# [PROBLEM TO WORK ON]
Of the lines below, report only those that contain "surface".

# # # # #

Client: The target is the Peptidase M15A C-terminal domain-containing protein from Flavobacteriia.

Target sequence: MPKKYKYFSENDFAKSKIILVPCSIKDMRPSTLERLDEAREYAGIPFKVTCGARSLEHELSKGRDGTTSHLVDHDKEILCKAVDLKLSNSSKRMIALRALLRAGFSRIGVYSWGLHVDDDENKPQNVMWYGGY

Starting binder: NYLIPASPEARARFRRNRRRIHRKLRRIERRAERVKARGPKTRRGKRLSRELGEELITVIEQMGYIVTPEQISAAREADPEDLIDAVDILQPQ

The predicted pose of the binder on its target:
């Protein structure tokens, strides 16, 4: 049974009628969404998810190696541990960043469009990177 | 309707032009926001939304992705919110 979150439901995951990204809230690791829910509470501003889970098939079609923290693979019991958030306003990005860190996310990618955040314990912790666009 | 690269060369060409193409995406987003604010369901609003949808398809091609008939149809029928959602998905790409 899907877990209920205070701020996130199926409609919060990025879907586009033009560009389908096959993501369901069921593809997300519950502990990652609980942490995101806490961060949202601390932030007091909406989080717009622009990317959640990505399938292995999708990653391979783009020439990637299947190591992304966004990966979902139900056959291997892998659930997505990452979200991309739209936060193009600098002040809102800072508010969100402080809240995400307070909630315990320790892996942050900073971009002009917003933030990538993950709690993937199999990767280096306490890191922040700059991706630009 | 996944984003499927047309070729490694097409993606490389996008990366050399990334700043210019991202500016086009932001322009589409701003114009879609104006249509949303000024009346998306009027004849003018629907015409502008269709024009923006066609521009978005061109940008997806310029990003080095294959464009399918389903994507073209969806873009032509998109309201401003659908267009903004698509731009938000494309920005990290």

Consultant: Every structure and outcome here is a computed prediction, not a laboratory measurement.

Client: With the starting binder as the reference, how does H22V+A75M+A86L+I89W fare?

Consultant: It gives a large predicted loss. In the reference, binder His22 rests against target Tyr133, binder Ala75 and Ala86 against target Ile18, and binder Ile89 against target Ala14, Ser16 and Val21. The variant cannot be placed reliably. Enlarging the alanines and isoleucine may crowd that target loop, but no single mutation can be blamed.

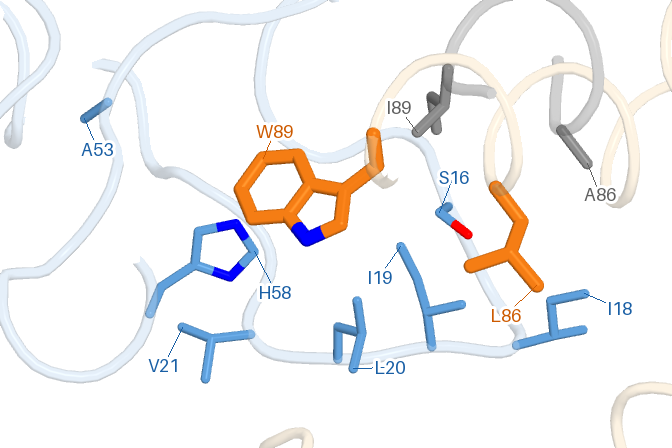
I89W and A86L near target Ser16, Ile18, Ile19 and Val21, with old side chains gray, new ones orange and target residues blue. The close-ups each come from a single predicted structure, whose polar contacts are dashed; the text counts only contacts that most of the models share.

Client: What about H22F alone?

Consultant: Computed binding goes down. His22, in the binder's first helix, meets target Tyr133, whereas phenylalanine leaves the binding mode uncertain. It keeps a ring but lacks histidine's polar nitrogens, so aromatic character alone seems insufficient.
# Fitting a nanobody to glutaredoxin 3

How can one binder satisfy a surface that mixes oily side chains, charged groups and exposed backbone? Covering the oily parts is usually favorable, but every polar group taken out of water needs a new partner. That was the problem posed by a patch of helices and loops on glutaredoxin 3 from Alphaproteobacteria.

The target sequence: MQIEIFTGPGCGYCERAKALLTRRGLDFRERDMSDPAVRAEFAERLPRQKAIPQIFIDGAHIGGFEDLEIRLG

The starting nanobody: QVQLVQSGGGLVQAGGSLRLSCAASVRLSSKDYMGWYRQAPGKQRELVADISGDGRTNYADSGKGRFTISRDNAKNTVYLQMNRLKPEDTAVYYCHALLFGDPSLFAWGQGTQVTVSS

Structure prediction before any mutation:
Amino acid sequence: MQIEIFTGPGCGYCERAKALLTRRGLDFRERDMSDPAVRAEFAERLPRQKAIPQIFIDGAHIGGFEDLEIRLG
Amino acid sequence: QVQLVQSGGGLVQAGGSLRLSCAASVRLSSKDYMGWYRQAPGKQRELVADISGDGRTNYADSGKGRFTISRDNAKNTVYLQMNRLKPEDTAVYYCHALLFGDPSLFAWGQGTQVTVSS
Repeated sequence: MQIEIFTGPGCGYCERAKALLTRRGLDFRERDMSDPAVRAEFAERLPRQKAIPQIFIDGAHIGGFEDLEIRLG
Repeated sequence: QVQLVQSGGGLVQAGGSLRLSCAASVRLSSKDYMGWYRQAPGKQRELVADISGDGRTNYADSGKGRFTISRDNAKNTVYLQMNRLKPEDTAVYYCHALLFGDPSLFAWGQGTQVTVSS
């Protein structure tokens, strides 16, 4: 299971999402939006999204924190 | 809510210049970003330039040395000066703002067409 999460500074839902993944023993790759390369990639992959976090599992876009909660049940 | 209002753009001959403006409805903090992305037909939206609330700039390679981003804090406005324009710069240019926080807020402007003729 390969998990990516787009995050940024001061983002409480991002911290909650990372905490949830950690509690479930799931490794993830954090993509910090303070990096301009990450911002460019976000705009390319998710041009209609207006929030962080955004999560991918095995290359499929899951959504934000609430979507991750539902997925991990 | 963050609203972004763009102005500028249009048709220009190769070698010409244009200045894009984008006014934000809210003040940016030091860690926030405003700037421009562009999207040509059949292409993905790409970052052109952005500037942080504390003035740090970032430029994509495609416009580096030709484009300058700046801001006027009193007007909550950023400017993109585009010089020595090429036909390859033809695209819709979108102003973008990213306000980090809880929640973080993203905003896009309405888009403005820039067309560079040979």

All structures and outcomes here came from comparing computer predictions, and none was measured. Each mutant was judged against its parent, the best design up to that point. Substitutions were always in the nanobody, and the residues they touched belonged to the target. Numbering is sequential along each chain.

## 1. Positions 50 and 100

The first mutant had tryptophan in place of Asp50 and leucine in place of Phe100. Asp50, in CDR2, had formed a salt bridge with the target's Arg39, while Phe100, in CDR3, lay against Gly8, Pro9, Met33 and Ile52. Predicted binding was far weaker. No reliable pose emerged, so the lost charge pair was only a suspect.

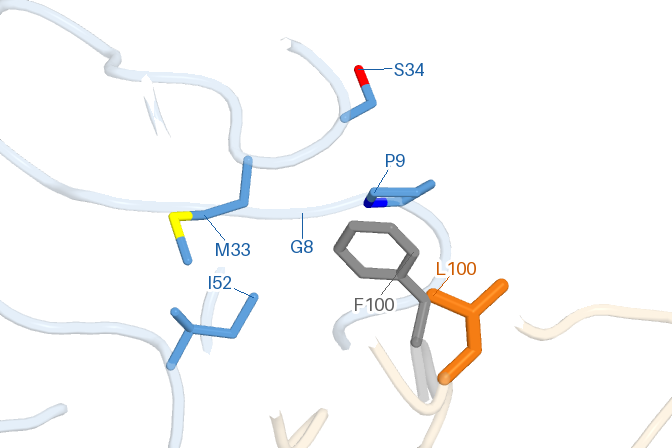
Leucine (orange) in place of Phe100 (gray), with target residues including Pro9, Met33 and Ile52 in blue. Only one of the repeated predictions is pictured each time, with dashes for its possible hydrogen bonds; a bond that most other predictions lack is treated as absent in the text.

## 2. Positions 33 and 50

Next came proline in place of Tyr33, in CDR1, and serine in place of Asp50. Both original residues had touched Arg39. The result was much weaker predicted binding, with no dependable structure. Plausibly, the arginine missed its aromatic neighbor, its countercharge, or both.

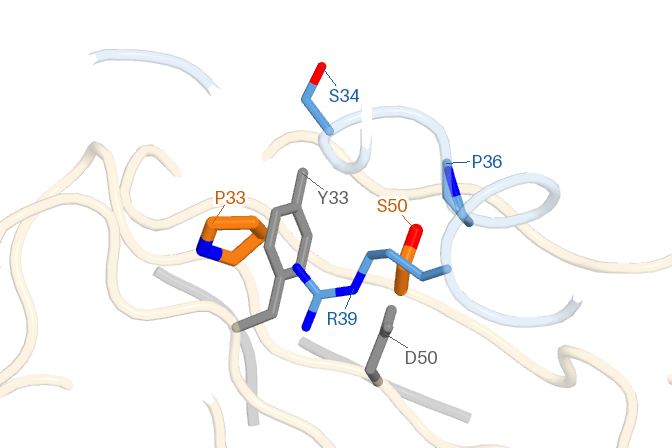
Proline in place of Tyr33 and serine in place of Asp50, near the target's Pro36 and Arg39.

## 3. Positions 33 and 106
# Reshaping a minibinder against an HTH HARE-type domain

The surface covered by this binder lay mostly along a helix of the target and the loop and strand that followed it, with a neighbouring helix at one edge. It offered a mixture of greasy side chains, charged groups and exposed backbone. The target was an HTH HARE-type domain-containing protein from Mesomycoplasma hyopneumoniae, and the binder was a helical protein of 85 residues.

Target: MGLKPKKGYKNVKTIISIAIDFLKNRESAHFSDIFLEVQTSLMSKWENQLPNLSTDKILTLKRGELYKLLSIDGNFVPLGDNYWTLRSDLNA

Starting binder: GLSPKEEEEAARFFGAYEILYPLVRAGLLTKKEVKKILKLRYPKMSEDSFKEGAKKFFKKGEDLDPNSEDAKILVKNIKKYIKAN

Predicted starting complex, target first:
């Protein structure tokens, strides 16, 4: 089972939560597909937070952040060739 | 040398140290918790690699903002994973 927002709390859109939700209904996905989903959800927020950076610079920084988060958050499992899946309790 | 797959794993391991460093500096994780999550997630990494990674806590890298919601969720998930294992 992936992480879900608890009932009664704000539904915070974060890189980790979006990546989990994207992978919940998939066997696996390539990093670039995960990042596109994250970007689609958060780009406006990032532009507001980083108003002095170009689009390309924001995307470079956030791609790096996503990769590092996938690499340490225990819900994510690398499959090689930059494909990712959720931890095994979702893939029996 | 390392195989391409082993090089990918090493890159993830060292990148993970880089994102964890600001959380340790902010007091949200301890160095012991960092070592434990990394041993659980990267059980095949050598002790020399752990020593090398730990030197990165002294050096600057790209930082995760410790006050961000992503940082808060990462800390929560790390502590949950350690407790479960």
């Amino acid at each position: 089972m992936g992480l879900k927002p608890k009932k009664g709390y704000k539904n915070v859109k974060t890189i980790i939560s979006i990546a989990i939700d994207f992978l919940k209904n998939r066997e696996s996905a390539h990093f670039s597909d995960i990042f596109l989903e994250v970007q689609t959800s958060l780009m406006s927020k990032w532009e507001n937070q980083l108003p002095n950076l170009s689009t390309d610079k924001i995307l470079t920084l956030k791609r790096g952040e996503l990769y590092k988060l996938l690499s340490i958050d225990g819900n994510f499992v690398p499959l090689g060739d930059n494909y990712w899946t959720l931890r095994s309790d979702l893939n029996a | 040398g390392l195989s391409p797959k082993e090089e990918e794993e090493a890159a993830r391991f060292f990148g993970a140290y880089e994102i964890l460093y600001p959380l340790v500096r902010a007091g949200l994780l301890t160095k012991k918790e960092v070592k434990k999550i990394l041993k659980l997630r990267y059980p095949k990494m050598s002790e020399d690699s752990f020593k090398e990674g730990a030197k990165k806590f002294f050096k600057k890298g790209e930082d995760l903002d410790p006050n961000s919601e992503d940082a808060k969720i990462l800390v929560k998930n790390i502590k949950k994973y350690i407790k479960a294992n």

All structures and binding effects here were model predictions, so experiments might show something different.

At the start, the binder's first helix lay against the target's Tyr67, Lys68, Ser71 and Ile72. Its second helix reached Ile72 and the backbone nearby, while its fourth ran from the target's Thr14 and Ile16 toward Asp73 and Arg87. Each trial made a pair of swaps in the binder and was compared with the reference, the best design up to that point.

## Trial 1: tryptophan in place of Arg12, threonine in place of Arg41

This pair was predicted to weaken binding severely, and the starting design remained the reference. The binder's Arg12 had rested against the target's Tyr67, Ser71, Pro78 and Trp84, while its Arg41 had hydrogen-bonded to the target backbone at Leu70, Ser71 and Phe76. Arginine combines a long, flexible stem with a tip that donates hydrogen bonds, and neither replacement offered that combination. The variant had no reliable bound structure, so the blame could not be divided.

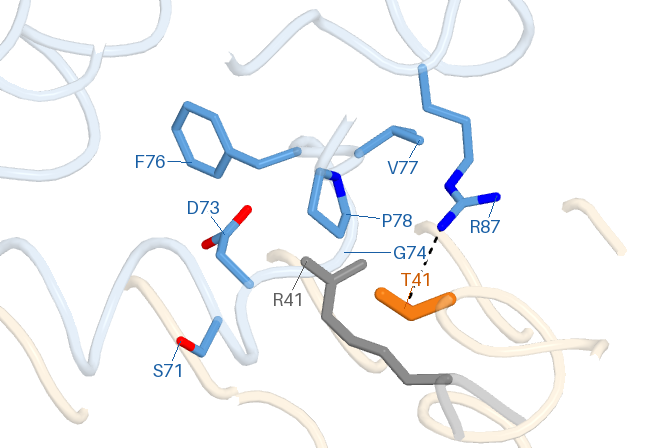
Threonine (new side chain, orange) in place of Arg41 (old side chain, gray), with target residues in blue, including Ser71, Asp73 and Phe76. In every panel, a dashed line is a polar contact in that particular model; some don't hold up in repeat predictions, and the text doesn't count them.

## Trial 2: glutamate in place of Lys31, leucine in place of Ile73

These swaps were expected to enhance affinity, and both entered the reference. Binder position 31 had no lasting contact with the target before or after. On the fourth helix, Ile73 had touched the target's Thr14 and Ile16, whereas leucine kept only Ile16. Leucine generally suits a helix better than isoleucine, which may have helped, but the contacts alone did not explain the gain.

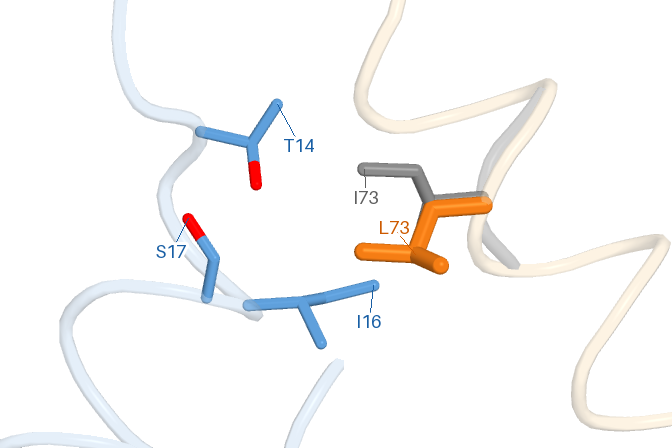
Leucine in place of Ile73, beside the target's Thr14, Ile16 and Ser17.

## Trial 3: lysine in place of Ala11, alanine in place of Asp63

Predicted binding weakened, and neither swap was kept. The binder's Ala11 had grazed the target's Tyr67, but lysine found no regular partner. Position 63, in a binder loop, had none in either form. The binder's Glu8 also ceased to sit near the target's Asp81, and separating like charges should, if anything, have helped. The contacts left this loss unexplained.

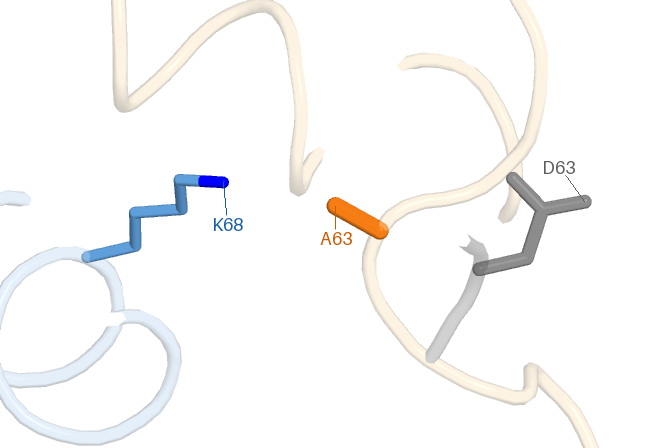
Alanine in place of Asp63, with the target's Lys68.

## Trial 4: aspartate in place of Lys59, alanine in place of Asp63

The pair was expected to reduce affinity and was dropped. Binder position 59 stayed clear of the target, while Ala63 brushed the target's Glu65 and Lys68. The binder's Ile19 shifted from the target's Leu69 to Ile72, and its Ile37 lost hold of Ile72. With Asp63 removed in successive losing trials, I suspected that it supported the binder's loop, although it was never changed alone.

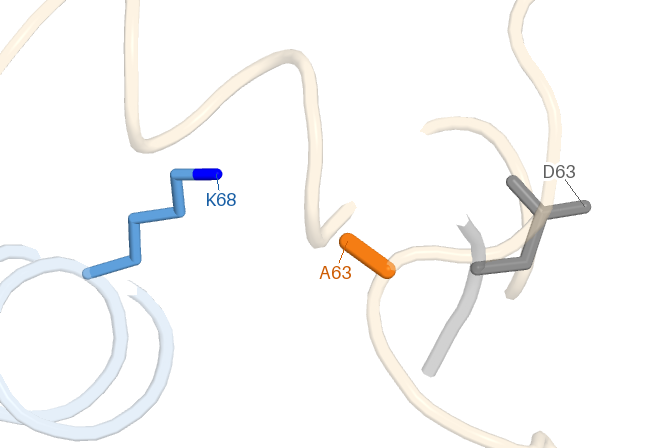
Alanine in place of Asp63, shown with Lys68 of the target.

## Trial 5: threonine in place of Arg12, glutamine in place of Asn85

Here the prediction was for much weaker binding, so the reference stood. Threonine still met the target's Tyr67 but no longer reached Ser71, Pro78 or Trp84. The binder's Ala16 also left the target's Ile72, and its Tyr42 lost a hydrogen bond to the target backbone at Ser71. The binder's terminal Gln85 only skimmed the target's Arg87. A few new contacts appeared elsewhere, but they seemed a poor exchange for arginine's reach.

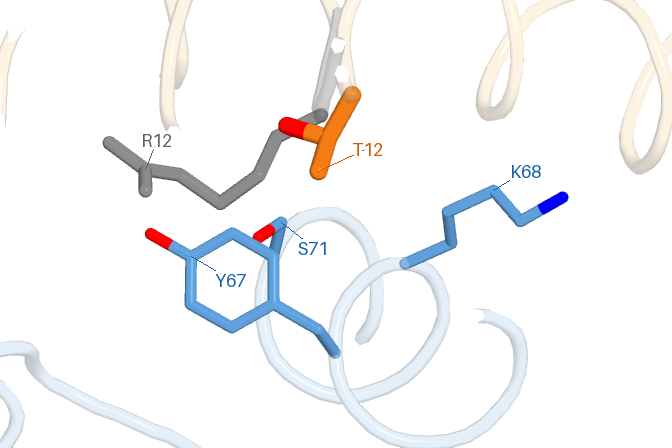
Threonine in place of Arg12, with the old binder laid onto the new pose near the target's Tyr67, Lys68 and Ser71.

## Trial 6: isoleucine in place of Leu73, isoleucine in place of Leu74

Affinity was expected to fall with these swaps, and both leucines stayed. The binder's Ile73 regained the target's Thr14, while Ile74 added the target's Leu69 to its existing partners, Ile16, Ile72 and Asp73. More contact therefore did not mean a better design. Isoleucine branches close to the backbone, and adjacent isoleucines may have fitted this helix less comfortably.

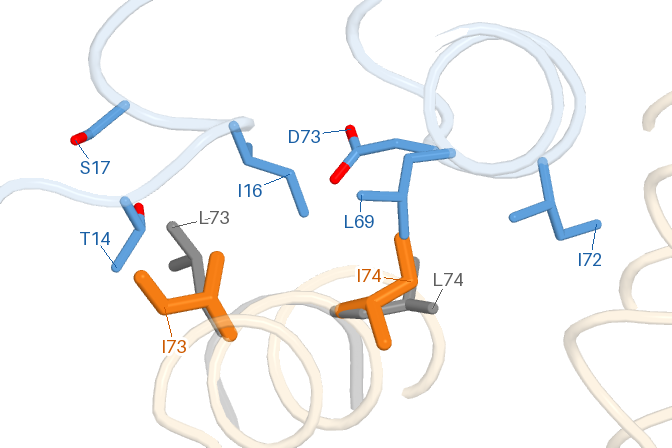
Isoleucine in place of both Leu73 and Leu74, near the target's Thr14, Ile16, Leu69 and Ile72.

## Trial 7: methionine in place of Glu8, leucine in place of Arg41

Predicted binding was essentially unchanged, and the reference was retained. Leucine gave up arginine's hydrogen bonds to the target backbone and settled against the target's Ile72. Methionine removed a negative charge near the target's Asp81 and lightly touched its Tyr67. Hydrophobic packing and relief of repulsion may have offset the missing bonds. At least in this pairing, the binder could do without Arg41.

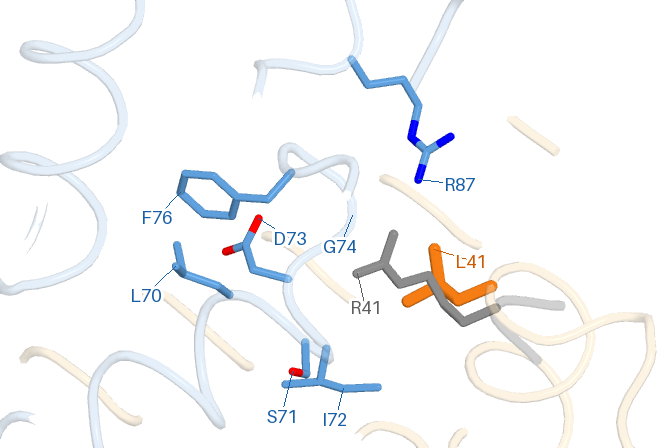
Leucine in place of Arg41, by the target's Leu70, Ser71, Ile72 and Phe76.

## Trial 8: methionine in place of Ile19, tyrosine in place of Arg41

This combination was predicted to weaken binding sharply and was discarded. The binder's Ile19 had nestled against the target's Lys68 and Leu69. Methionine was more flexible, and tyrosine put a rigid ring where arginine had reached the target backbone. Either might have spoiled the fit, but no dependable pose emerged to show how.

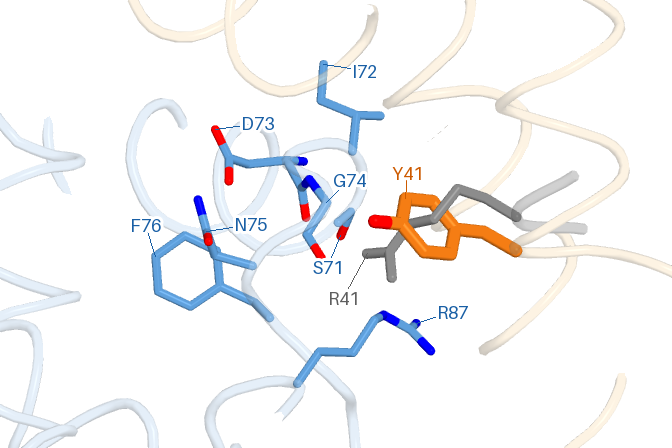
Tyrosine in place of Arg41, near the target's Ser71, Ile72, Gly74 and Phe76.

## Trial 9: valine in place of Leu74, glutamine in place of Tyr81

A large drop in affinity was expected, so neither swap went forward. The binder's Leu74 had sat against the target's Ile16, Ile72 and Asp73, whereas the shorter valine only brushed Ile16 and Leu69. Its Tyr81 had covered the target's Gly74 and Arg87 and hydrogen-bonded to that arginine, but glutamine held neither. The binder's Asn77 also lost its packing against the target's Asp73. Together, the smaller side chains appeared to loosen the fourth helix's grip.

# # # # #

# [SOLVED EXERCISE]
How can one binder satisfy a surface that mixes oily side chains, charged groups and exposed backbone? Covering the oily parts is usually favorable, but every polar group taken out of water needs a new partner. That was the problem posed by a patch of helices and loops on glutaredoxin 3 from Alphaproteobacteria.
The surface covered by this binder lay mostly along a helix of the target and the loop and strand that followed it, with a neighbouring helix at one edge. It offered a mixture of greasy side chains, charged groups and exposed backbone. The target was an HTH HARE-type domain-containing protein from Mesomycoplasma hyopneumoniae, and the binder was a helical protein of 85 residues.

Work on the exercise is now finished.